Lenaghan, Andrew (2001) The significance of models of vision for the development of artificial handwriting recognition systems. (PhD thesis), Kingston University, .
Abstract
Artificial Handwriting Recognition (AHR) systems are currently developed in a largely ad hoc fashion. The central premise of this work is the need to return to first principles and identify an underlying rationale for the representations used in handwriting recognition. An interdisciplinary approach is advocated that combines the perspectives of cognitive science and pattern recognition engineering. Existing surveys of handwriting recognition are reviewed and an information-space analogy is presented to model how features encode evidence. Handwriting recognition is treated as an example of a simple visual task that uses a limited set of our visual abilities based on the observations that i) biological systems provide an example of a successful handwriting recognition system, and ii) vision is a prerequisite of recognition.
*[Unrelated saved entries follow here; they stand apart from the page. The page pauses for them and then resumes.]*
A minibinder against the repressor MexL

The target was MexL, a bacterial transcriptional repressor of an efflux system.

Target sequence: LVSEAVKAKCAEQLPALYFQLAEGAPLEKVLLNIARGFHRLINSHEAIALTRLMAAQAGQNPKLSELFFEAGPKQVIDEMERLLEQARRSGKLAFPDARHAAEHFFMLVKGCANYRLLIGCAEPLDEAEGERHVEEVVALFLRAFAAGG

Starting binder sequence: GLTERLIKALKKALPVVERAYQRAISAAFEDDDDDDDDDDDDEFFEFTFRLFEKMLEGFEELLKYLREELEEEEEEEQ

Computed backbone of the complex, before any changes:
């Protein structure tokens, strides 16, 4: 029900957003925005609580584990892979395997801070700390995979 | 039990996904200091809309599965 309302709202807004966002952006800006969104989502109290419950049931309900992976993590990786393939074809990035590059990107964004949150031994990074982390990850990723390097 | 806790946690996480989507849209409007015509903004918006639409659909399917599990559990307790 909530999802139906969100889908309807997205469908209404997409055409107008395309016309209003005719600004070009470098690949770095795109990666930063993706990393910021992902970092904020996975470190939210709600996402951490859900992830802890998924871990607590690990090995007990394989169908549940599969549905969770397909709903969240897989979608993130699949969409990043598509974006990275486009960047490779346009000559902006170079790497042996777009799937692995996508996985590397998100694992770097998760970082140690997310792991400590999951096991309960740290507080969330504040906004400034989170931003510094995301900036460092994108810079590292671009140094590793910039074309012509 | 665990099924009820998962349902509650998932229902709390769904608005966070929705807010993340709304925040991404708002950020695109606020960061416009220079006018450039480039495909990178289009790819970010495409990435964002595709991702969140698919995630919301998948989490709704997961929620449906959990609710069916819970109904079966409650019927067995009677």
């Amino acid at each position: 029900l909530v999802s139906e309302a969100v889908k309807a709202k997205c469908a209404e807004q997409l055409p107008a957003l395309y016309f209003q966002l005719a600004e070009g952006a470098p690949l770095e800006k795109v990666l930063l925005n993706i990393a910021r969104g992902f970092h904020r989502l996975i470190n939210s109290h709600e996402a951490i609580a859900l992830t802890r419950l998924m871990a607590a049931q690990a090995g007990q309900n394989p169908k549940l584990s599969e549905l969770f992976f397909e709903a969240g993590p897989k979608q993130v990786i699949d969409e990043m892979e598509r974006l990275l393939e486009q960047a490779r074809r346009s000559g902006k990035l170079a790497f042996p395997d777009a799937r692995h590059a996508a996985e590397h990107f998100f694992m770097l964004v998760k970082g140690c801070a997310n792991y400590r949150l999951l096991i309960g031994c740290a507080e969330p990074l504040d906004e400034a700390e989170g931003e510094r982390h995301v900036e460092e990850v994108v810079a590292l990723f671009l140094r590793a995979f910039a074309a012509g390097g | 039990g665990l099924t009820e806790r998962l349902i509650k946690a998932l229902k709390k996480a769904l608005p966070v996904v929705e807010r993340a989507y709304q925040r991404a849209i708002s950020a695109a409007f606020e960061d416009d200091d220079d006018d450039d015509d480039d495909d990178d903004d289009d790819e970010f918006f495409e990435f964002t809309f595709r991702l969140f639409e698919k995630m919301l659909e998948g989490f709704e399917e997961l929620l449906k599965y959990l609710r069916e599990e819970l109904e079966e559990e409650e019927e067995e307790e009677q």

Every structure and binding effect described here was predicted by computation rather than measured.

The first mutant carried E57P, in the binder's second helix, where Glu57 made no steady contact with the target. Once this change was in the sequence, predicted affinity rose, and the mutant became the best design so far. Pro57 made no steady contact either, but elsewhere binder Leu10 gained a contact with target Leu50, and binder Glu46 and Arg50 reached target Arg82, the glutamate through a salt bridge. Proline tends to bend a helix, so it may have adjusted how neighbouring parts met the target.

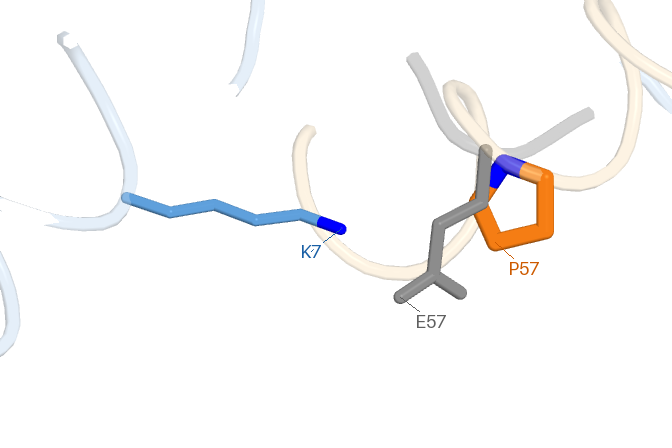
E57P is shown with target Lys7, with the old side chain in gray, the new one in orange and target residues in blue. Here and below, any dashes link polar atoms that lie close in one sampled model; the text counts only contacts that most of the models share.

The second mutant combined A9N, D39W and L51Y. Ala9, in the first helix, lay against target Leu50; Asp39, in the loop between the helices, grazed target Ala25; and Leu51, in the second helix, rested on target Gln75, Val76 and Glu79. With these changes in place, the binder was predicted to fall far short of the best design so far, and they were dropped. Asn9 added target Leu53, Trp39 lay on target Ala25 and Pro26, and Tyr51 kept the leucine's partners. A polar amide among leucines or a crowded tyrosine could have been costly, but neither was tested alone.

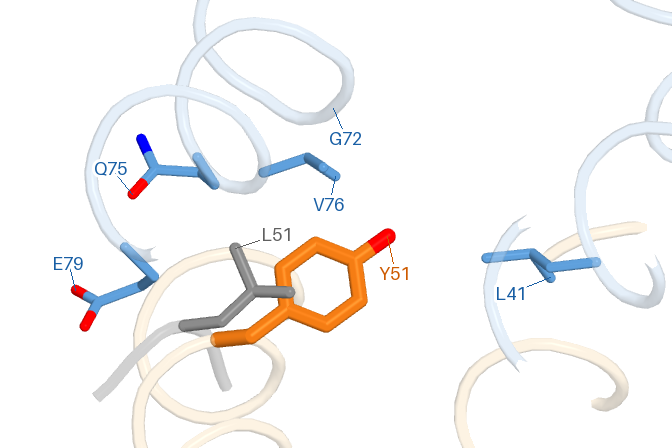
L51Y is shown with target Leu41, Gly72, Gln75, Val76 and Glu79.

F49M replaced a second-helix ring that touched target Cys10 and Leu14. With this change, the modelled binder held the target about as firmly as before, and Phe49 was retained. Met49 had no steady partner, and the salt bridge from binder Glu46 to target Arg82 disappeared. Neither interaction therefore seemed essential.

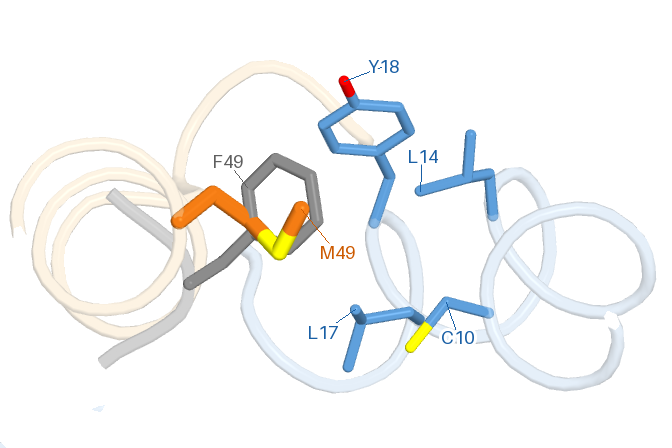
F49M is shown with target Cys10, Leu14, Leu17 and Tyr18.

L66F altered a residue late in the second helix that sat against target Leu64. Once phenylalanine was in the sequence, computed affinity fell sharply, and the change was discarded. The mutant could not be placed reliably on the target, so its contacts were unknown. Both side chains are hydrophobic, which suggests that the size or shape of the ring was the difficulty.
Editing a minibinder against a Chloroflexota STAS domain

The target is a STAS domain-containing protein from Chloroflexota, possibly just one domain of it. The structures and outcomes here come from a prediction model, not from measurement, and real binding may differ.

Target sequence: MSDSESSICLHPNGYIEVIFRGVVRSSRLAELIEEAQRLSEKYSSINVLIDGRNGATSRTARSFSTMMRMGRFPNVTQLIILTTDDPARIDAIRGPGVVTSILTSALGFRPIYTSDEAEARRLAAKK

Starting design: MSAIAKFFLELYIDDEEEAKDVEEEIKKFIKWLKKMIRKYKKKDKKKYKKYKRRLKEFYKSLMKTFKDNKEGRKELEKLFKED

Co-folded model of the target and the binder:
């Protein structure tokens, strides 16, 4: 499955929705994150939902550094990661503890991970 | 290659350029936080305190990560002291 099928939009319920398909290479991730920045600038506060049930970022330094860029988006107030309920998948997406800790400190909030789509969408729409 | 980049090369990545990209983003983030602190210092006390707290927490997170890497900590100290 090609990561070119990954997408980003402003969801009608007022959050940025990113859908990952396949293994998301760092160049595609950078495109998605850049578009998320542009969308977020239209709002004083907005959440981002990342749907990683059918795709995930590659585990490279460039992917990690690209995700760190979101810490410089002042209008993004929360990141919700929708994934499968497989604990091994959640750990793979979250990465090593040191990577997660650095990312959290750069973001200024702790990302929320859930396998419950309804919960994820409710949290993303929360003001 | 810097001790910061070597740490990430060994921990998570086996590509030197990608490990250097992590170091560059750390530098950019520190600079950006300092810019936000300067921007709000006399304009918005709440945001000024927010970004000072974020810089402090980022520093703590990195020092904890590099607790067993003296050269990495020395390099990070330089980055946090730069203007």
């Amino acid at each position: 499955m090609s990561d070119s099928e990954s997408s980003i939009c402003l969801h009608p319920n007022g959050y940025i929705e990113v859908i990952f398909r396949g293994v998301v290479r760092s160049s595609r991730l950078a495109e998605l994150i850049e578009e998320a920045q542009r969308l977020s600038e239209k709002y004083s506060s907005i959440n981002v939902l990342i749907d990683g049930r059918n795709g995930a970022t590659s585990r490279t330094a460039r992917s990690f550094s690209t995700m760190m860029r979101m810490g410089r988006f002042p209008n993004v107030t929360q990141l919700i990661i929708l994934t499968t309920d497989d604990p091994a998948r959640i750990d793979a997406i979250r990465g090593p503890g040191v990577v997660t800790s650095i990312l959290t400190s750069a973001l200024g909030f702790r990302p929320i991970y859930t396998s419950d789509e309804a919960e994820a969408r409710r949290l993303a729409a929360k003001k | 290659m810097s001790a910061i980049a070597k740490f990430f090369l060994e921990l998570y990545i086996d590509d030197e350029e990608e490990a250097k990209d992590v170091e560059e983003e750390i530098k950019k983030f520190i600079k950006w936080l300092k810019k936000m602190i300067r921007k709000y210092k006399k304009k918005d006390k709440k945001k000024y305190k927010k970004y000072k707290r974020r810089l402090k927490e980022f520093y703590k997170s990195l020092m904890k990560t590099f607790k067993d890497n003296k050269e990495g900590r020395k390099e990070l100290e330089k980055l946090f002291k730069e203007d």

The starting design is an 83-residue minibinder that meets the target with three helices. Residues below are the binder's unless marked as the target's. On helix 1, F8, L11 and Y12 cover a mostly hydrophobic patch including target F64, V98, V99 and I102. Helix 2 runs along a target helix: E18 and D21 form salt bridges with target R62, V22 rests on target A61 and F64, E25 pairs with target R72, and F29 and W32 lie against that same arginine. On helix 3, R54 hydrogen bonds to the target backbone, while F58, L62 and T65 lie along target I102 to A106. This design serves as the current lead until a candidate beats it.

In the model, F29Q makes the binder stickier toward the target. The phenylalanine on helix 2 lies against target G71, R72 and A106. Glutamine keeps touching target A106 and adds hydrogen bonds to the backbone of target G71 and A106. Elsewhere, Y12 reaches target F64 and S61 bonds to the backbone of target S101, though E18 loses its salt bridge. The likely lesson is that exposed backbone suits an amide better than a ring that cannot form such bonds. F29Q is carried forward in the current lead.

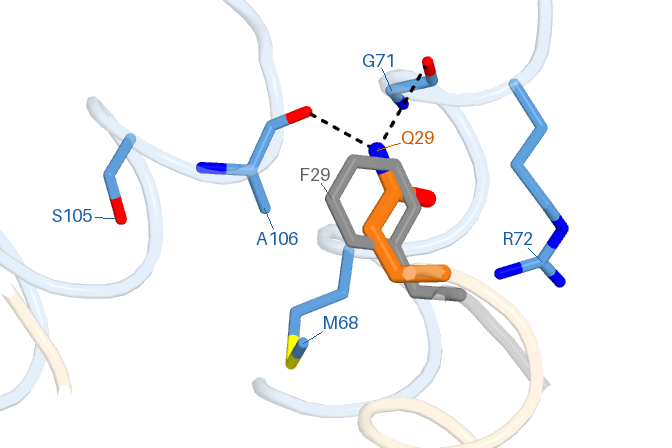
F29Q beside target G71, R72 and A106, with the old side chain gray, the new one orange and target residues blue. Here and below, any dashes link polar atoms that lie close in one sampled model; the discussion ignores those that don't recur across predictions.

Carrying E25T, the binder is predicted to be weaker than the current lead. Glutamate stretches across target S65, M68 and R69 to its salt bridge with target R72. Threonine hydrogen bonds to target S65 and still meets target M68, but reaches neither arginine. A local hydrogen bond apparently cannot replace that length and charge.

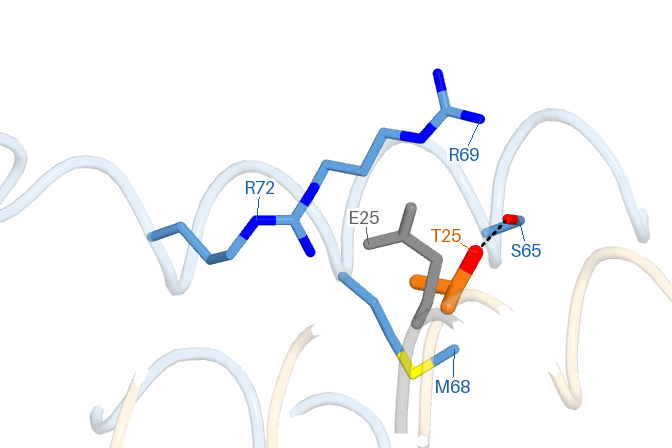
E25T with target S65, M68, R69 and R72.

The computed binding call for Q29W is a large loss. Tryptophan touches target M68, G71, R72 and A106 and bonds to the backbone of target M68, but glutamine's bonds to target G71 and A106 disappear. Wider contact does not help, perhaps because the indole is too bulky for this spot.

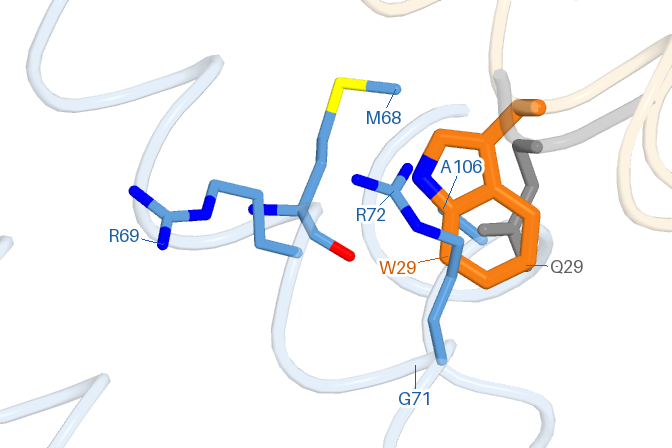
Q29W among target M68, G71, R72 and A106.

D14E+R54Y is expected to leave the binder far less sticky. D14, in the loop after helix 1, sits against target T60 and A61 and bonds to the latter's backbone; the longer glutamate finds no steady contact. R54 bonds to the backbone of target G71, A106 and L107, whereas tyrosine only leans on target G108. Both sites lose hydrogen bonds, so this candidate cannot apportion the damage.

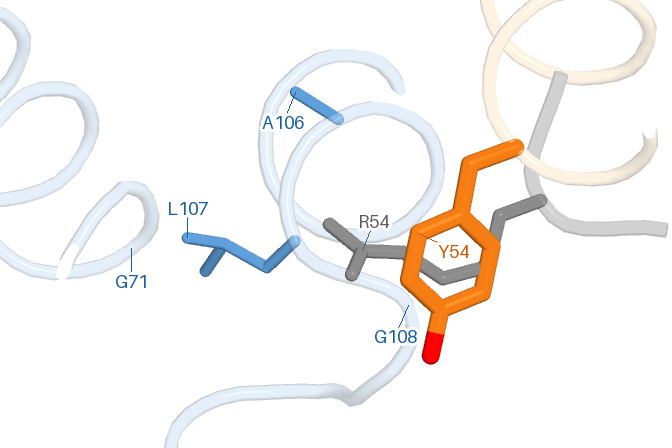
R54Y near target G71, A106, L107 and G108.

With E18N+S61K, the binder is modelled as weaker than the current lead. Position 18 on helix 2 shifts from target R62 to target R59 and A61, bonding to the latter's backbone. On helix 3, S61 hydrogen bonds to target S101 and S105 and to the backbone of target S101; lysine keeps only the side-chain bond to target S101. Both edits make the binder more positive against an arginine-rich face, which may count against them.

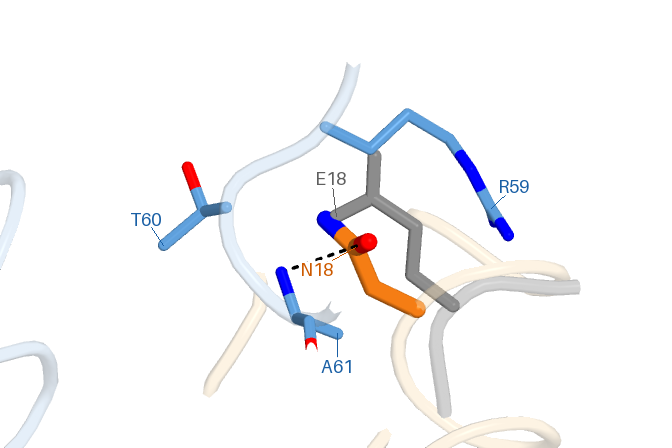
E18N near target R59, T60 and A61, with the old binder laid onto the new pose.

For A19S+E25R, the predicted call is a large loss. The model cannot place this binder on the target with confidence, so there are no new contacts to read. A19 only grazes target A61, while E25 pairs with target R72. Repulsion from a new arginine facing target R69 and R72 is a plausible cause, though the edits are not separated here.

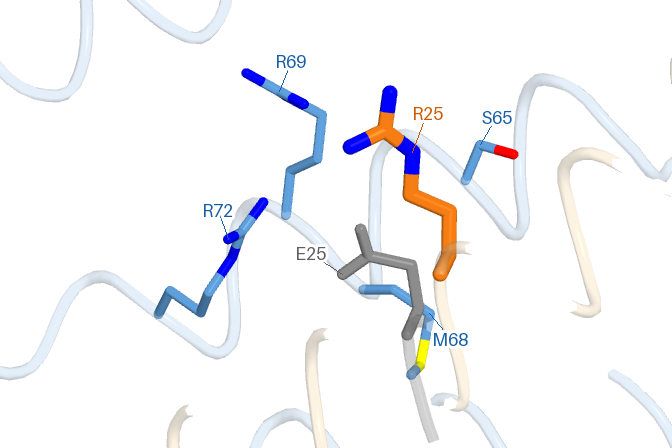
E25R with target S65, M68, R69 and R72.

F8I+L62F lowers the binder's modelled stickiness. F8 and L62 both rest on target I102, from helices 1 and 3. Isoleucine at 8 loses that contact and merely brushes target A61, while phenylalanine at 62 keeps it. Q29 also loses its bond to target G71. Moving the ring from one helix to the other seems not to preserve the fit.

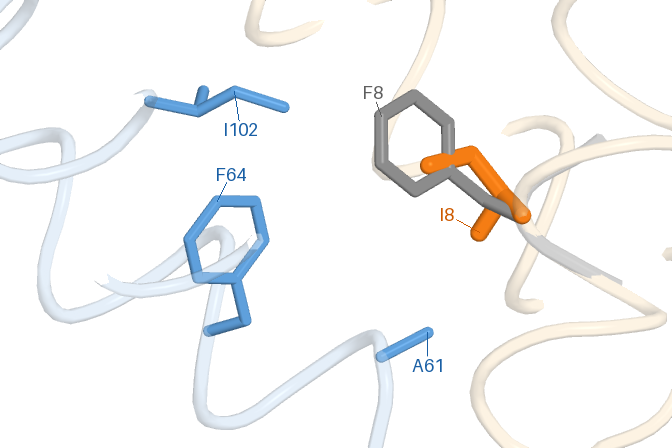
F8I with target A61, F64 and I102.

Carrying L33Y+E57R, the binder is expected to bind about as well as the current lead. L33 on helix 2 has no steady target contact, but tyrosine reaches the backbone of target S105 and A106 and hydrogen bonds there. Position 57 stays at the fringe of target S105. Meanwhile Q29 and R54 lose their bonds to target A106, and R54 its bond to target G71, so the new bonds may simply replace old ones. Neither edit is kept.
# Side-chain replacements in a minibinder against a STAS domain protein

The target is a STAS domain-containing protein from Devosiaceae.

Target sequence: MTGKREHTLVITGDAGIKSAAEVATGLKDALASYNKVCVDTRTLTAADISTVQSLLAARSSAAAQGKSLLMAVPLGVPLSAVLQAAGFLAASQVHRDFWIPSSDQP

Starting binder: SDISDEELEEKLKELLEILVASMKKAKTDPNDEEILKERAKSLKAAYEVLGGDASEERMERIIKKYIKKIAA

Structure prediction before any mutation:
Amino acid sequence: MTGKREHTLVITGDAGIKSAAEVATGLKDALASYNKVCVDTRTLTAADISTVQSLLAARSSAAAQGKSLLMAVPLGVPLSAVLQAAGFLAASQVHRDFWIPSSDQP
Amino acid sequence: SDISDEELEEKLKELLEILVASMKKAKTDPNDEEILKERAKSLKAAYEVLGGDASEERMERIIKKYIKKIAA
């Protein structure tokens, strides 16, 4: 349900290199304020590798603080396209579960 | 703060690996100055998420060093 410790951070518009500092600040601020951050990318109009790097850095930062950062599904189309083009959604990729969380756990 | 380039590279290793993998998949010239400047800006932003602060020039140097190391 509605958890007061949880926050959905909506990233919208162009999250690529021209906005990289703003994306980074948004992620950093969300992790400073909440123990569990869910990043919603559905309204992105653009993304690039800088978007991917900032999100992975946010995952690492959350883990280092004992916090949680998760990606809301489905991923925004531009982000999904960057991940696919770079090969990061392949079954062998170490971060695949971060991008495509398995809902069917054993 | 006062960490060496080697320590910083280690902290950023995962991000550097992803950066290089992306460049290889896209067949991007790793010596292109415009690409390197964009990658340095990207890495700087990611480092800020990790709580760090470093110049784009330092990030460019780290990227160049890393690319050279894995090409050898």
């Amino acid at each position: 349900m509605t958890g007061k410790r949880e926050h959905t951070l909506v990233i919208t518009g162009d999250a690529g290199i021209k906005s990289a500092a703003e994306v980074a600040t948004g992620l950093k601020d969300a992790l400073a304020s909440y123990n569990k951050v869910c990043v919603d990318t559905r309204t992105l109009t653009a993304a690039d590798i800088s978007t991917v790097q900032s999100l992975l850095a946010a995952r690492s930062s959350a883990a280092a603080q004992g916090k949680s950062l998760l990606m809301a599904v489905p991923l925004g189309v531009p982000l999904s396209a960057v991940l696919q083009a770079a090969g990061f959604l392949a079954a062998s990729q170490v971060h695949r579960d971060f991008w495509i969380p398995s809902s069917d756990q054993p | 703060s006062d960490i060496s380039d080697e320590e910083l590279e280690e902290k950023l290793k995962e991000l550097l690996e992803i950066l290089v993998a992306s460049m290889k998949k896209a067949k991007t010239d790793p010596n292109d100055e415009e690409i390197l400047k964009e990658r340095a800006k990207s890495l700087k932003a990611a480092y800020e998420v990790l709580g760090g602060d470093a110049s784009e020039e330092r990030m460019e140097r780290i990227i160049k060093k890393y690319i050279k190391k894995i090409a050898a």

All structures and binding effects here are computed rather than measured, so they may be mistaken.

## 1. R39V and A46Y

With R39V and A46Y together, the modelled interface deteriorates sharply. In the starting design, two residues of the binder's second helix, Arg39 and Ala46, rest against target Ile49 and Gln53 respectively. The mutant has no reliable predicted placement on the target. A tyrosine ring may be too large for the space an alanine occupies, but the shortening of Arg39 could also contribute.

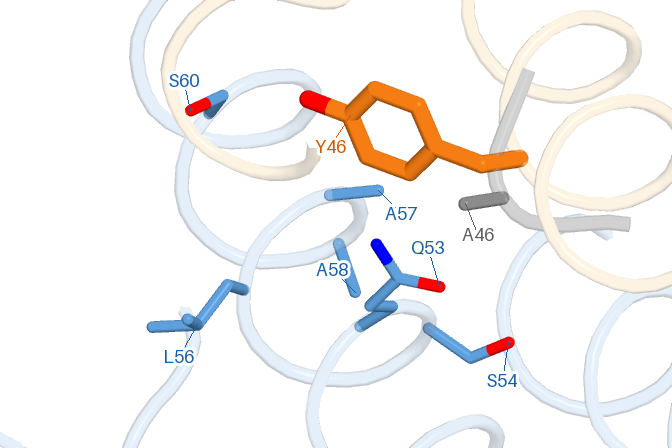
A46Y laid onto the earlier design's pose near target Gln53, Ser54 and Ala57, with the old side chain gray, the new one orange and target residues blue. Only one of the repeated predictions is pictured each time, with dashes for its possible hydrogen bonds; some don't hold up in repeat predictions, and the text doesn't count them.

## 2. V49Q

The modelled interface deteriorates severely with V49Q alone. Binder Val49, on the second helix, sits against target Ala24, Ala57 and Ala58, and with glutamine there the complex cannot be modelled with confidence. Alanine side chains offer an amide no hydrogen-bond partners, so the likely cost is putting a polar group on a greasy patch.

A set of six feature types for which there is empirical evidence of their detection in early visual rocessing is identified and a layered framework for handwriting recognition is proposed that unifies the perspectives of cognitive science and engineering. The outer layers of the framework relate to the capture of raw sensory data and feature extraction. The inner layers concern the derivation and comparison of structural descriptions of handwriting. The implementation of an online AHR system developed in the context of the framework is reported. The implementation uses a fuzzy graph-based approach is used to represent structural descriptions of characters. Simple directed graphs for characters are compared by searching for subgraph isomorphisms between input characters and know prototypes. Trials are reported for a test set of 1000 digits drawn from 100 different subjects using a KNearest Neighbour approach (KNN) approach to classification. For K=3, the mean recognition accuracy is 68.3% and for K=5 it is 70.7%. Linear features were found to be the most significant. The work concludes that the current understanding of visual cognition is incomplete but does provide a basis for the development of artificial handwriting recognition systems although their performance is currently less than that of existing engineered systems.